The Shape of Water Movie Review: Allow This Incredible Film To Envelop You Like Water
The Shape of Water Movie Review: Allow This Incredible Film To Envelop You Like Water
Planning to watch The Shape Of Water this weekend? Read our review first.

Director: Guillermo del Toro

Cast: Sally Hawkins, Doug Jones, Michael Shannon, Octavia Spencer, Michael Stuhlbarg, Richard Jenkins

There is no one quite like Guillermo del Toro, a director who conjures up worlds more vivid than the fantasy of our dreams, a filmmaker who re-imagines traditional fairy tales and weaves them into unforgettable stories. The Shape of Water is his latest cinematic adventure, depicting a beautiful romance between an aquatic man and a mute woman.

I mention romance but there are so many layers to this film. As much as there is love, del Toro also addresses prejudices here, of so many different kinds. This may be a film set in the 1960s, but The Shape of Water advocates empathy, a sentiment clearly lacking today.

The story has echoes of Beauty and the Beast. Sally Hawkins plays Eliza, a janitor in a government scientific facility. Eliza is mute, but devours sound through movies and music. It’s pertinent that her only two friends – her gay neighbour Giles (Richard Jenkins) and fellow cleaner Zelda (Octavia Spencer) – are both loquacious and can talk up a storm.

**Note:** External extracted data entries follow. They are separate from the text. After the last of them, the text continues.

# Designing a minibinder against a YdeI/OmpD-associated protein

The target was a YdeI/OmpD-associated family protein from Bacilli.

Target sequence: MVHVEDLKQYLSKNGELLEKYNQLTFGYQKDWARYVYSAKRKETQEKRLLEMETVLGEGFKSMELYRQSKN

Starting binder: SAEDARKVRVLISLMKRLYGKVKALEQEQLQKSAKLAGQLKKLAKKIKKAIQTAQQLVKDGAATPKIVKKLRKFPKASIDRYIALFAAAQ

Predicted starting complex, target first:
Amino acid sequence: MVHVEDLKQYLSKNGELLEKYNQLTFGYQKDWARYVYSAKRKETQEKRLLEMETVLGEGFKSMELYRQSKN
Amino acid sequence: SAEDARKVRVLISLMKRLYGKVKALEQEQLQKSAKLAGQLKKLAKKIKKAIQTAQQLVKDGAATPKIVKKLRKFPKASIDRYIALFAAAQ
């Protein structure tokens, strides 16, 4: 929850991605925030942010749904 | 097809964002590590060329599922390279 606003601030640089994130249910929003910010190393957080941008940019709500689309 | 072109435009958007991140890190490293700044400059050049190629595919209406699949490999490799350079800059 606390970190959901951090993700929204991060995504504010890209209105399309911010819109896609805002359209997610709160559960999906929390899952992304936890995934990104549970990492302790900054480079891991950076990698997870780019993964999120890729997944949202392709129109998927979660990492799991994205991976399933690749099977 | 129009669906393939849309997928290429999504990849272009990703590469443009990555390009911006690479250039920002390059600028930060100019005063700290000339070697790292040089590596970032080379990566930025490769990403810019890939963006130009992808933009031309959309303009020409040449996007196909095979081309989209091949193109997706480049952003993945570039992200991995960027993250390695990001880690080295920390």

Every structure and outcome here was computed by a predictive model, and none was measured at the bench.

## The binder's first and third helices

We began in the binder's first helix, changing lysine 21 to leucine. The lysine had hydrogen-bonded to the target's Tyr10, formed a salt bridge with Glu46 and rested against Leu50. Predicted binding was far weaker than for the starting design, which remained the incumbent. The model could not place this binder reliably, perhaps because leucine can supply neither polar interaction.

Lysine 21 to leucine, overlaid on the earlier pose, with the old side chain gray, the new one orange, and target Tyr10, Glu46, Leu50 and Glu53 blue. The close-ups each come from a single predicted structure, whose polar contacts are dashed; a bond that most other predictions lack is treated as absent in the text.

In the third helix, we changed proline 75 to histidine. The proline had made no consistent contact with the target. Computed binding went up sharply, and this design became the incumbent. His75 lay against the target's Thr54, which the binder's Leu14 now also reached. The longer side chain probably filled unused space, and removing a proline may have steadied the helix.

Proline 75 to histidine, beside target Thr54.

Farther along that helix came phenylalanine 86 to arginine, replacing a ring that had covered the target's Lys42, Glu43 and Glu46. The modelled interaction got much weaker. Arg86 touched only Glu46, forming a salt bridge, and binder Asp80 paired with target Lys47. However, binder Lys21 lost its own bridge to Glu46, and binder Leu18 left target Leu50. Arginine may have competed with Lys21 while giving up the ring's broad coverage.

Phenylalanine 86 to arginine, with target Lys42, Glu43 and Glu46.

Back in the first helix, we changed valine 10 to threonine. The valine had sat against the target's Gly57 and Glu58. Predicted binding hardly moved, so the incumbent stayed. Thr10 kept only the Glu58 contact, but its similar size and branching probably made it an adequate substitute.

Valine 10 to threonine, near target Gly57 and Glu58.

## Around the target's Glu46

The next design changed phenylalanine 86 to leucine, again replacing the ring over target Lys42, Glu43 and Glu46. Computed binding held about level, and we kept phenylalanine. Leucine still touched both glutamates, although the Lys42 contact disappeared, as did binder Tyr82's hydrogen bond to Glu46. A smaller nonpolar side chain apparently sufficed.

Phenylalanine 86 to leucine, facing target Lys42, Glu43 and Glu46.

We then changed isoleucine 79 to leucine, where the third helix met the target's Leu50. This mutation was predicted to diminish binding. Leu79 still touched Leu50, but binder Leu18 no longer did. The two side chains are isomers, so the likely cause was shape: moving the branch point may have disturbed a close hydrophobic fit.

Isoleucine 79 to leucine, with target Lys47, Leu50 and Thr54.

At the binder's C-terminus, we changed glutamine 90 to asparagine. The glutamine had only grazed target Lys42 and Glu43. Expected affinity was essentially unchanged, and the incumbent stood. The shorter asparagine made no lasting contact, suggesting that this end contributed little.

Yet Eliza truly begins to communicate when she encounters the half fish-half man creature retrieved from the Amazon. Brought to the facility, he is a top secret. After all this is the Cold War era and he could be useful against the Russians in the race to send him to space. Other players in this phantasmagorical story are Michael Stuhlbarg in the role of a sympathetic scientist at the facility, and Michael Shannon as the villain, Strickland, who tortures the ‘aqua man’, determined to quell his spirit.

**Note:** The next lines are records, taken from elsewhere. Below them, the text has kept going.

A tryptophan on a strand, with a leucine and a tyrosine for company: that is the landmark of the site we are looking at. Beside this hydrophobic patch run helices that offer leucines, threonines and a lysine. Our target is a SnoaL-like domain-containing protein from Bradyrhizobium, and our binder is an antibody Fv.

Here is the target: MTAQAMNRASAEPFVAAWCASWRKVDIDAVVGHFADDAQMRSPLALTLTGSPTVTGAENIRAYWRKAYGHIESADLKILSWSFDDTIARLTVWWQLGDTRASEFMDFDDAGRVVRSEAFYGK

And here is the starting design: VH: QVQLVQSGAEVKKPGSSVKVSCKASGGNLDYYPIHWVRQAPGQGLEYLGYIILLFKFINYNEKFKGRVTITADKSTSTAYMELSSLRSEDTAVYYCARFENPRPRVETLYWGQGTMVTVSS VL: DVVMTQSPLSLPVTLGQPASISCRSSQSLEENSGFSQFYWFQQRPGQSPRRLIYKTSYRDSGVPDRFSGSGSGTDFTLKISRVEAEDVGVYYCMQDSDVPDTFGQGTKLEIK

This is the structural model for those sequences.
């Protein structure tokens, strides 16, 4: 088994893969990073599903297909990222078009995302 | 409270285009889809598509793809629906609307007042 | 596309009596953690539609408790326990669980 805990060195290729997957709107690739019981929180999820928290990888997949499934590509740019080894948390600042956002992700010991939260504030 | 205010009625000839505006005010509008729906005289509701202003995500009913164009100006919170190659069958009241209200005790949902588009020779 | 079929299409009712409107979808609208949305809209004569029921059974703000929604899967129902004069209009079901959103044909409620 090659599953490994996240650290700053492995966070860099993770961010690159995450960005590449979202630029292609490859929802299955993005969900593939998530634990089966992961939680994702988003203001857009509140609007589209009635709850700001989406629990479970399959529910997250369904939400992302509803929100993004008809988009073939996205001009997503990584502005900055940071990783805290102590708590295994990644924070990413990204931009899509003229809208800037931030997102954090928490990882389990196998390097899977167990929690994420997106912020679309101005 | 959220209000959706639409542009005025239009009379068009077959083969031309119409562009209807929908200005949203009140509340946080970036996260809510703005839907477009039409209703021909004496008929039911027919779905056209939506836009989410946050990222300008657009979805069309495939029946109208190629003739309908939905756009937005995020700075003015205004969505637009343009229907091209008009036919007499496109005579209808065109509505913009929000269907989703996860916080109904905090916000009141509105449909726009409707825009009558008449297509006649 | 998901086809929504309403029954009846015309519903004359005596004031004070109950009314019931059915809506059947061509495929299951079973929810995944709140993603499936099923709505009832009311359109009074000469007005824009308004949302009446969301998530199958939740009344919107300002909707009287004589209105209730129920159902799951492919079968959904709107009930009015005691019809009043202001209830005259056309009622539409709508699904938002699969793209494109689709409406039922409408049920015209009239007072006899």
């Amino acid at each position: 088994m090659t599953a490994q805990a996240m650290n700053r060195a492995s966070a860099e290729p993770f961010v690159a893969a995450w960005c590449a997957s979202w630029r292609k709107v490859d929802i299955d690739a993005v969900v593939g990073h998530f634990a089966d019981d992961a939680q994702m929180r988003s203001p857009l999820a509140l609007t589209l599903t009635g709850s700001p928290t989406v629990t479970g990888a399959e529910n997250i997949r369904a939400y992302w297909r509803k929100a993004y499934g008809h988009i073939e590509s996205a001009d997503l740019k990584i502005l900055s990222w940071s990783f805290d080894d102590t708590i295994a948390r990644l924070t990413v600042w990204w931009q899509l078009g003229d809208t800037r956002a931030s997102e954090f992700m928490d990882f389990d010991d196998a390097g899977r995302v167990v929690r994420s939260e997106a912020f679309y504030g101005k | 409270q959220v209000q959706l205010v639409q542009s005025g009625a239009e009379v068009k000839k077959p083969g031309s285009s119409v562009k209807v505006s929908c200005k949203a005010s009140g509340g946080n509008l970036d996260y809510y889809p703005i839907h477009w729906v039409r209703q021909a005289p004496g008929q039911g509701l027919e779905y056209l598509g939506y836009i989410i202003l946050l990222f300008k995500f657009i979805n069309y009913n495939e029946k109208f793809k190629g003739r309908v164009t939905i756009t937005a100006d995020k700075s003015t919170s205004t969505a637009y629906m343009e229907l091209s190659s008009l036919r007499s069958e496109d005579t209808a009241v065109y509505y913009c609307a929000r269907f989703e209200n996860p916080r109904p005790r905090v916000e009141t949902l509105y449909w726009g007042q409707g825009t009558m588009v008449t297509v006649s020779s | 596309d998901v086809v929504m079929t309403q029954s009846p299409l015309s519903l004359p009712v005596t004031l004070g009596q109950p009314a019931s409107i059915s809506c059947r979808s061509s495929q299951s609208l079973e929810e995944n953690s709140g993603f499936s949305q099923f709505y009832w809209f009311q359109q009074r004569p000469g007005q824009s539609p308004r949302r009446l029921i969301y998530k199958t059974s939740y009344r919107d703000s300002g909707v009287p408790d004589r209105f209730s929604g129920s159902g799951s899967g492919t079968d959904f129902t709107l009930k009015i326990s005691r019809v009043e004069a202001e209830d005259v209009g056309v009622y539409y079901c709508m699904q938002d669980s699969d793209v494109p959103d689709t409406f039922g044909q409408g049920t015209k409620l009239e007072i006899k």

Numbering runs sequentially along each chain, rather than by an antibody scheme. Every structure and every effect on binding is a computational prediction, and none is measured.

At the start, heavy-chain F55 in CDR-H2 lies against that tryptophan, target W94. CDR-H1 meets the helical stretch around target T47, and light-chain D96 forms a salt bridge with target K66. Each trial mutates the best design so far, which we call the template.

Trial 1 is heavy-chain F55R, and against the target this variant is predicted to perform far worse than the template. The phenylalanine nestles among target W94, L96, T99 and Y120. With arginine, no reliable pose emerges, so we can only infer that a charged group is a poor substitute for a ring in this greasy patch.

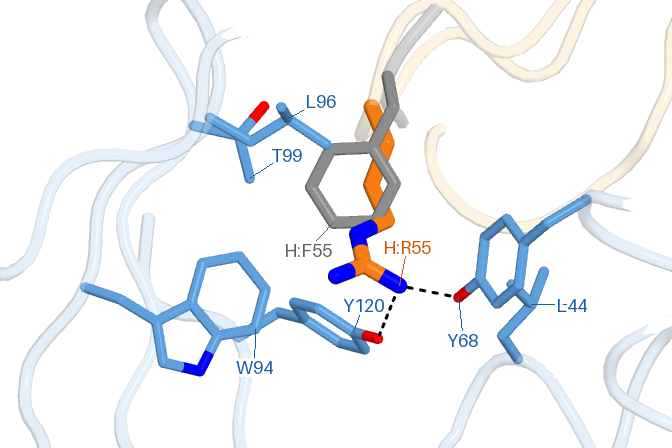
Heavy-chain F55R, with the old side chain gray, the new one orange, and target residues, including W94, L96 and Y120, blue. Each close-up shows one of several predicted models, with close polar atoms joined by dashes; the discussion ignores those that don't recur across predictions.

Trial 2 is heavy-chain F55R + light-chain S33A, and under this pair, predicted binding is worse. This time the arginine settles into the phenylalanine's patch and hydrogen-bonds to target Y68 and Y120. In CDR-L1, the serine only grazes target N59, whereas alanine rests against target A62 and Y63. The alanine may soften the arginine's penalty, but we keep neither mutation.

Despite all odds, Eliza and the creature fall in love. It’s a love that develops over boiled eggs, music, and compassion. None of this feels awkward; del Toro’s narrative is so graceful and fluid. But Strickland – and danger -- is never far behind.

This is a beautiful, magical, visual film that appeals as much to the eye as it does to the heart. The sight of a room filled with water in one incredible scene will linger in your mind.

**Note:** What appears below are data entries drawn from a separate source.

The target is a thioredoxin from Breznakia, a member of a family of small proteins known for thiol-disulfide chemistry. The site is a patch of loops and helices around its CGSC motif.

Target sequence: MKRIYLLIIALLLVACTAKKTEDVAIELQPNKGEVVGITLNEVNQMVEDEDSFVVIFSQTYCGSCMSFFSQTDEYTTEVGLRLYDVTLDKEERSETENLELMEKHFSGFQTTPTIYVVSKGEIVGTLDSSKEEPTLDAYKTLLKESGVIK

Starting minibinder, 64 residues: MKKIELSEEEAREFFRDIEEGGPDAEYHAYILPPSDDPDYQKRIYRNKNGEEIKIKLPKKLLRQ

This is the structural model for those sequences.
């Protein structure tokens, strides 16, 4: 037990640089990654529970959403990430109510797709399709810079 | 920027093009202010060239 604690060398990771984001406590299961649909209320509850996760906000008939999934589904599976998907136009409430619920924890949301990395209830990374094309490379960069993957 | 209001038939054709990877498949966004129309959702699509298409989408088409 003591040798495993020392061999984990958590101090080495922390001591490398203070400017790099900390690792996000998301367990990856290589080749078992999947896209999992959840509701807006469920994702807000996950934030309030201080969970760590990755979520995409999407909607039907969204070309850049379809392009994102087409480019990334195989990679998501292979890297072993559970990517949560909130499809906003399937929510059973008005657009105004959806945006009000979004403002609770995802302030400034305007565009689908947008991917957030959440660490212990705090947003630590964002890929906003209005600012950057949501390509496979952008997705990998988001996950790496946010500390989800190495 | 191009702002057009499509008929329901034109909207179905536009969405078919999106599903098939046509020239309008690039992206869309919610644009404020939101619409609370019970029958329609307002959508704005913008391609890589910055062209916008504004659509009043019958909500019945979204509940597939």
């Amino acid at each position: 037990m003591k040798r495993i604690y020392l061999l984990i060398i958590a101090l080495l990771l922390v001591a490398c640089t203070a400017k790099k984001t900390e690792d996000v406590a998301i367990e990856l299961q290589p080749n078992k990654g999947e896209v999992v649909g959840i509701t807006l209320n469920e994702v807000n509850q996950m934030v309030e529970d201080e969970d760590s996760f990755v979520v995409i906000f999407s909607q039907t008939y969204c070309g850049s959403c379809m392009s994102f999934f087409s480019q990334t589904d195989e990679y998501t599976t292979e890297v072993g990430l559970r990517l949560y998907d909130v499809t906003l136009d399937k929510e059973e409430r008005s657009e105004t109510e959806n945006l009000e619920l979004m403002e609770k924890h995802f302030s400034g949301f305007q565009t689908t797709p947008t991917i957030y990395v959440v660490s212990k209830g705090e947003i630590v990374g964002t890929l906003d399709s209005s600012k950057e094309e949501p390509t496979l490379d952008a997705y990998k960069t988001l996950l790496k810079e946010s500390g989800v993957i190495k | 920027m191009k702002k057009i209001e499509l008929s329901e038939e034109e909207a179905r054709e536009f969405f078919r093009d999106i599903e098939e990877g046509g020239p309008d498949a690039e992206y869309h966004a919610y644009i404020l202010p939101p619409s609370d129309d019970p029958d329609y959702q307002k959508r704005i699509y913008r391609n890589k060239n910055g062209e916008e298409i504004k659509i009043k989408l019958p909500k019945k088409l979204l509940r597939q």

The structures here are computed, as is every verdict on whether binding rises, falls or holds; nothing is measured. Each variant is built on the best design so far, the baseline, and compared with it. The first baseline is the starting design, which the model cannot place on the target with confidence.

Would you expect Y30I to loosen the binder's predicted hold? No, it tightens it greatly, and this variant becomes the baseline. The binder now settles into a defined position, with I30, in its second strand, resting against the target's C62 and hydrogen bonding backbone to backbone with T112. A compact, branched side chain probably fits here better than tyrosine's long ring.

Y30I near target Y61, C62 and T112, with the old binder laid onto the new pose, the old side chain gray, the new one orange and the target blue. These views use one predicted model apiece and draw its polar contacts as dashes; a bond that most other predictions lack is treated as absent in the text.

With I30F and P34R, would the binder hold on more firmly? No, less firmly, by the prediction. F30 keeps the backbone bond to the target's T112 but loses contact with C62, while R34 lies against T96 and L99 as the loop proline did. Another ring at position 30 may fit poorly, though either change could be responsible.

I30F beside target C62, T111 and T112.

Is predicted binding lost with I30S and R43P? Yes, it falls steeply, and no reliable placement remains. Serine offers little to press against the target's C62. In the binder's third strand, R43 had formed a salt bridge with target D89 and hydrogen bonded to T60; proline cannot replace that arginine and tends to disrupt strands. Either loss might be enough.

The Shape of Water has received much Oscar love, leading with 13 nominations including Best Picture, Director and Actress for Sally Hawkins, who literally floats above the material. Hawkins’s performance is sublime and worthy of a watch all on its own.

It’s hard to define The Shape of Water -- after all, does it really have a shape? del Toro uses it as an allegory to love. It isn’t something that can be contained within a shape. Instead allow love, and this film, to envelop you like water. I’m going with four out of five for this incredible film.